Prevalensi stunting pada balita di Provinsi NTT sebesar 37,9 %
Sementara itu, Penjabat Gubernur NTT Andriko Noto Susanto mengatakan, penyaluran bantuan pangan stunting ini merupakan hasil kolaborasi dan peran aktif dari Badan Pangan Nasional dan BUMN untuk menyalurkan bantuan
stunting kepada masyarakat yang terdata di masing-masing kelurahan.

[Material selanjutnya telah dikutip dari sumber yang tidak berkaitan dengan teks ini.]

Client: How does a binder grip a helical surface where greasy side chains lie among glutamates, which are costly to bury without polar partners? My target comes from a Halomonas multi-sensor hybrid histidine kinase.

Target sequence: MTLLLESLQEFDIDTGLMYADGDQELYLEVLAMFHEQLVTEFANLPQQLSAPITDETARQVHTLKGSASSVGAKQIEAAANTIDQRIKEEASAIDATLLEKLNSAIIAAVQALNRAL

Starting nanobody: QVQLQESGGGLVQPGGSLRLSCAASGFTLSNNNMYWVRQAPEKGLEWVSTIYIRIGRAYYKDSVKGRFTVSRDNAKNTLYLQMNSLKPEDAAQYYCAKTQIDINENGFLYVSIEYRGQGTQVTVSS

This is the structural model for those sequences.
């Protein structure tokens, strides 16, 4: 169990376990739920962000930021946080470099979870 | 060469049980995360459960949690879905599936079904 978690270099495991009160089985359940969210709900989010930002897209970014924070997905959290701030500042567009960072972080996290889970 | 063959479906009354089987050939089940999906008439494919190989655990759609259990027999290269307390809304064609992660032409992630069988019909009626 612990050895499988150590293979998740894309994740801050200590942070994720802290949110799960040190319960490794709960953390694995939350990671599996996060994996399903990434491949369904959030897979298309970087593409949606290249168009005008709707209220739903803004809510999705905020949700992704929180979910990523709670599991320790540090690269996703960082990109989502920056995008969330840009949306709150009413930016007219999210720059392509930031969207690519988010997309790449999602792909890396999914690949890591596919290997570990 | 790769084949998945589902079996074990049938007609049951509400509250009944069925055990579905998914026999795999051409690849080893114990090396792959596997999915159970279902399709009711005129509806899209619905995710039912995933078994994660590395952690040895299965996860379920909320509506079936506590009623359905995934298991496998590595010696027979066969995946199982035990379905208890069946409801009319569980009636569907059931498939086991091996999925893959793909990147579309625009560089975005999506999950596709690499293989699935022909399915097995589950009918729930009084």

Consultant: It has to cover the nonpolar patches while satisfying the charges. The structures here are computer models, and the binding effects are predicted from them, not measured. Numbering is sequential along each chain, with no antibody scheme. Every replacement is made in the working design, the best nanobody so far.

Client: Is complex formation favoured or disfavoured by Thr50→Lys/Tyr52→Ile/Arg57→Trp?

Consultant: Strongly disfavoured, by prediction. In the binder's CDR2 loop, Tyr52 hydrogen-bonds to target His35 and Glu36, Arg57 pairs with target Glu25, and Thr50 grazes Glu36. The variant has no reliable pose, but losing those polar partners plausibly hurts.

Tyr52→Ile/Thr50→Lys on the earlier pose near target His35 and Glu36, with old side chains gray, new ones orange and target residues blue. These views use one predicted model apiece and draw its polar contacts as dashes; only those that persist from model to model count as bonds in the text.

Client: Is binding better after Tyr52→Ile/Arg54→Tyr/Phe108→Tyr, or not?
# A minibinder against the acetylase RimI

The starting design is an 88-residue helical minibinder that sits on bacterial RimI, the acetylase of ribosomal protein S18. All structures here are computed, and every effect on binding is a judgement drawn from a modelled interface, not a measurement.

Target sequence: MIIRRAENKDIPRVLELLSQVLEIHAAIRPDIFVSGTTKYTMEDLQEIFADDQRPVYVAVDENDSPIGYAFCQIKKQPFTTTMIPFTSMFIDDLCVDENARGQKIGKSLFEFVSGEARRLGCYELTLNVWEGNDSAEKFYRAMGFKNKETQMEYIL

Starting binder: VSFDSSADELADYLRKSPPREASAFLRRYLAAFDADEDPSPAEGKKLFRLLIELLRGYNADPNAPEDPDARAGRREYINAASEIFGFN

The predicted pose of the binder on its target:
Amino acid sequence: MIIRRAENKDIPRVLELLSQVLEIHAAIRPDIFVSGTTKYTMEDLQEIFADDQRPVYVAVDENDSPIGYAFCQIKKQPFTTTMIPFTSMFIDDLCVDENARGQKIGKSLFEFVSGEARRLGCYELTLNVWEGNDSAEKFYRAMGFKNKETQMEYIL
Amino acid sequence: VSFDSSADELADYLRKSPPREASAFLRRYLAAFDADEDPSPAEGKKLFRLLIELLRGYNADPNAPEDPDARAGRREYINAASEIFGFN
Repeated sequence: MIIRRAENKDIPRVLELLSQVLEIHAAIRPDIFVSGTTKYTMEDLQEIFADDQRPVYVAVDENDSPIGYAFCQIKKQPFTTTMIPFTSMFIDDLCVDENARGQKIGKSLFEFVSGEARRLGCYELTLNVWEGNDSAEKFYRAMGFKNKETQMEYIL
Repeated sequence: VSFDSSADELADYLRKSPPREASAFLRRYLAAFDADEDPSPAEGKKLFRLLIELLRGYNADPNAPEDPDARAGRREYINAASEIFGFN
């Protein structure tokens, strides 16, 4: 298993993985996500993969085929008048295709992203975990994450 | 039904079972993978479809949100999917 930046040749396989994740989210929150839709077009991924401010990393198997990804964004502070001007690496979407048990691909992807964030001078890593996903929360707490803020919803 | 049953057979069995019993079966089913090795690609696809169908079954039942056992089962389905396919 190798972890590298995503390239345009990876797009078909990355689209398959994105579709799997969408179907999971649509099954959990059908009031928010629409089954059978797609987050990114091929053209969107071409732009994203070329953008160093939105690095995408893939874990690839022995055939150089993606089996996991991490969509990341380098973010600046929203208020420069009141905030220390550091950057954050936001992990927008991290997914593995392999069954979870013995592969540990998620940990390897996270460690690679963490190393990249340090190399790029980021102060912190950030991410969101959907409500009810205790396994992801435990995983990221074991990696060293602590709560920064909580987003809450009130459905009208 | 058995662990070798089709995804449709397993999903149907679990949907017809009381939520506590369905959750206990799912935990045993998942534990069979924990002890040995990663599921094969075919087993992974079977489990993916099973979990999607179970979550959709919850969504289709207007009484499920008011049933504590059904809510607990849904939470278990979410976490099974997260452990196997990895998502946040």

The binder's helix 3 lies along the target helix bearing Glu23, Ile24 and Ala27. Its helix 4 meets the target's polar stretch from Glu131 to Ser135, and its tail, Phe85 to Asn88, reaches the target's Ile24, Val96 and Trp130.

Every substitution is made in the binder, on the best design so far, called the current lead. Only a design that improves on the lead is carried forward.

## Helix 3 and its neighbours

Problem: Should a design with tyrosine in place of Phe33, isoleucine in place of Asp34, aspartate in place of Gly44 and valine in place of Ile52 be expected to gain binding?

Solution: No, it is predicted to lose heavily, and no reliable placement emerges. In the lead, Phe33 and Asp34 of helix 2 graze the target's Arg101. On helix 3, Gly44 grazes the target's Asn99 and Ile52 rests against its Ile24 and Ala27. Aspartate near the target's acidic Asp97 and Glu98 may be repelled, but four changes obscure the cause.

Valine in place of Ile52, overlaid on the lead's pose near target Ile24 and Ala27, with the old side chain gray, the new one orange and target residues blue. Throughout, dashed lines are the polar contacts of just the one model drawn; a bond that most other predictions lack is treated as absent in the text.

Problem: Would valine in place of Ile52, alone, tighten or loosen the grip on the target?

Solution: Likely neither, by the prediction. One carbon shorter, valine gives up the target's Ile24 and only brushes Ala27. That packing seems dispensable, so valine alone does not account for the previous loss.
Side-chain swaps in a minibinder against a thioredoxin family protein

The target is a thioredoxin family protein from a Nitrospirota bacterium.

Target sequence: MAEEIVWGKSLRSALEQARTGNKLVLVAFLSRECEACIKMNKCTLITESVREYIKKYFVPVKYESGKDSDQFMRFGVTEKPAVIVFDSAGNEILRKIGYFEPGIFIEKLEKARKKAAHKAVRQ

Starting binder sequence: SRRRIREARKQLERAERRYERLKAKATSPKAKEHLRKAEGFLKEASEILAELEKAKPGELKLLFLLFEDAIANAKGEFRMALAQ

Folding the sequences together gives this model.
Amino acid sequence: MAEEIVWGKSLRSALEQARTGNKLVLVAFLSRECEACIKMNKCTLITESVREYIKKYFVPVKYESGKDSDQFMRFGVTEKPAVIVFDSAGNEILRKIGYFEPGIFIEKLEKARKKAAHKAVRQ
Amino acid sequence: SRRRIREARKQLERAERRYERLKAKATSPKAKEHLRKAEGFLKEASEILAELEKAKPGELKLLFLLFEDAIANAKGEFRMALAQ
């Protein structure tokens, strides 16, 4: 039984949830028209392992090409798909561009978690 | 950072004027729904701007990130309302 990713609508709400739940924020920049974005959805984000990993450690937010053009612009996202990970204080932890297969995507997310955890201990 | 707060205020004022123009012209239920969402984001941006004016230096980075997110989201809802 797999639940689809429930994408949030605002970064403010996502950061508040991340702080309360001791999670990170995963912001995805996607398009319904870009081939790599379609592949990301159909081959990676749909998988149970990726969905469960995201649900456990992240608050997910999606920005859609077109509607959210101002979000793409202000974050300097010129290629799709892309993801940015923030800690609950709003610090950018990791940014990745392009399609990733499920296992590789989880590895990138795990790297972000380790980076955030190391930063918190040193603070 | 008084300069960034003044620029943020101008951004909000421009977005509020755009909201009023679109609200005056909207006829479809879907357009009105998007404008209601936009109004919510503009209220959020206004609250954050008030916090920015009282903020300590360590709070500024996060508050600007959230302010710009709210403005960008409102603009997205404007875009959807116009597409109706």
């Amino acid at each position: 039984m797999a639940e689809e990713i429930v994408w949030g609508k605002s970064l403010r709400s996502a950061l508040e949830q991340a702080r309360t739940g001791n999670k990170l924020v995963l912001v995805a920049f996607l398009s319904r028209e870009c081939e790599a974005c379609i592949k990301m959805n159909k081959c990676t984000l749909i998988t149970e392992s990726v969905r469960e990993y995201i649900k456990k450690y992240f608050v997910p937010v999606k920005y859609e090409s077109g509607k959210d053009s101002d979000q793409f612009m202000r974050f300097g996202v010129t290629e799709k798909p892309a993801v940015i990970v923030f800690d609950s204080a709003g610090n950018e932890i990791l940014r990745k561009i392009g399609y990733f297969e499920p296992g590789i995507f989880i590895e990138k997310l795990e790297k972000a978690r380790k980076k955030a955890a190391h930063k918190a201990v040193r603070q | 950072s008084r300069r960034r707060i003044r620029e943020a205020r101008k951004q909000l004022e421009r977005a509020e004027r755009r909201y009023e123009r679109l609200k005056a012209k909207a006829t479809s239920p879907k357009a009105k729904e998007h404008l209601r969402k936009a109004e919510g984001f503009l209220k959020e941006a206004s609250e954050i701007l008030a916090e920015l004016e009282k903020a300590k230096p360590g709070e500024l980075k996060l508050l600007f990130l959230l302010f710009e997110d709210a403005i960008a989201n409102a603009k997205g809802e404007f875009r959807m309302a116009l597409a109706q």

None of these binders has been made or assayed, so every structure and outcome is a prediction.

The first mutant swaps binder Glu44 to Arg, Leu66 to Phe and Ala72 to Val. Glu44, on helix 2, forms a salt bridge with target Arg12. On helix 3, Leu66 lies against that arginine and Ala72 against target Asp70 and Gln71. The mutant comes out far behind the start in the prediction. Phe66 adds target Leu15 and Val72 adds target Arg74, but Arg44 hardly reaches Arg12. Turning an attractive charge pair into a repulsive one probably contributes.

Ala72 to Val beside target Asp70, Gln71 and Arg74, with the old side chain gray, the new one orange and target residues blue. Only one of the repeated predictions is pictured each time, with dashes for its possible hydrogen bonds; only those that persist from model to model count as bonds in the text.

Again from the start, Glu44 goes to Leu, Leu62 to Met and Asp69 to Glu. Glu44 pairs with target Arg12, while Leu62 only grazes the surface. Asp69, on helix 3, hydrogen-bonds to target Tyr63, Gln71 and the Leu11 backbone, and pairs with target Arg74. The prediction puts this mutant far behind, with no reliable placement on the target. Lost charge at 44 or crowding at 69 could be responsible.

Ia juga menekankan, persoalan
stunting sebagai masalah penting yang harus segera diatasi bersama. Pihaknya berharap penyaluran bantuan pangan berupa daging ayam dan telur ini akan membawa manfaat besar bagi masyarakat dengan target penurunan
stunting.
Adapun berdasarkan hasil survei kesehatan Indonesia (SKI) 2023, prevalensi
stunting pada balita di Provinsi NTT sebesar 37,9 persen. Hal ini menunjukkan 37 hingga 38 dari 100 balita mengalami
stunting. Angka ini menjadikan NTT sebagai provinsi kedua dengan prevalensi balita
stunting tertinggi di Indonesia setelah Provinsi Papua Pegunungan. Sedangkan target prevalensi
stunting pada balita di Indonesia 2023 yang tertuang dalam Rencana Strategis Kementerian Kesehatan 2020-2024 adalah sebesar 16 persen.
Prevalensi
stunting pada balita memiliki ambang batas 20 persen. Wilayah dengan prevalensi lebih dari 20 persen dikatakan tinggi atau sangat tinggi. Sementara itu, dalam RPJMD Provinsi NTT 2018-2023, target prevalensi stunting pada balita sebesar 10-12 persen. Dengan demikian NTT termasuk dalam wilayah dengan prevalensi stunting pada balita yang sangat tinggi dan sangat jauh dari target nasional ataupun daerah.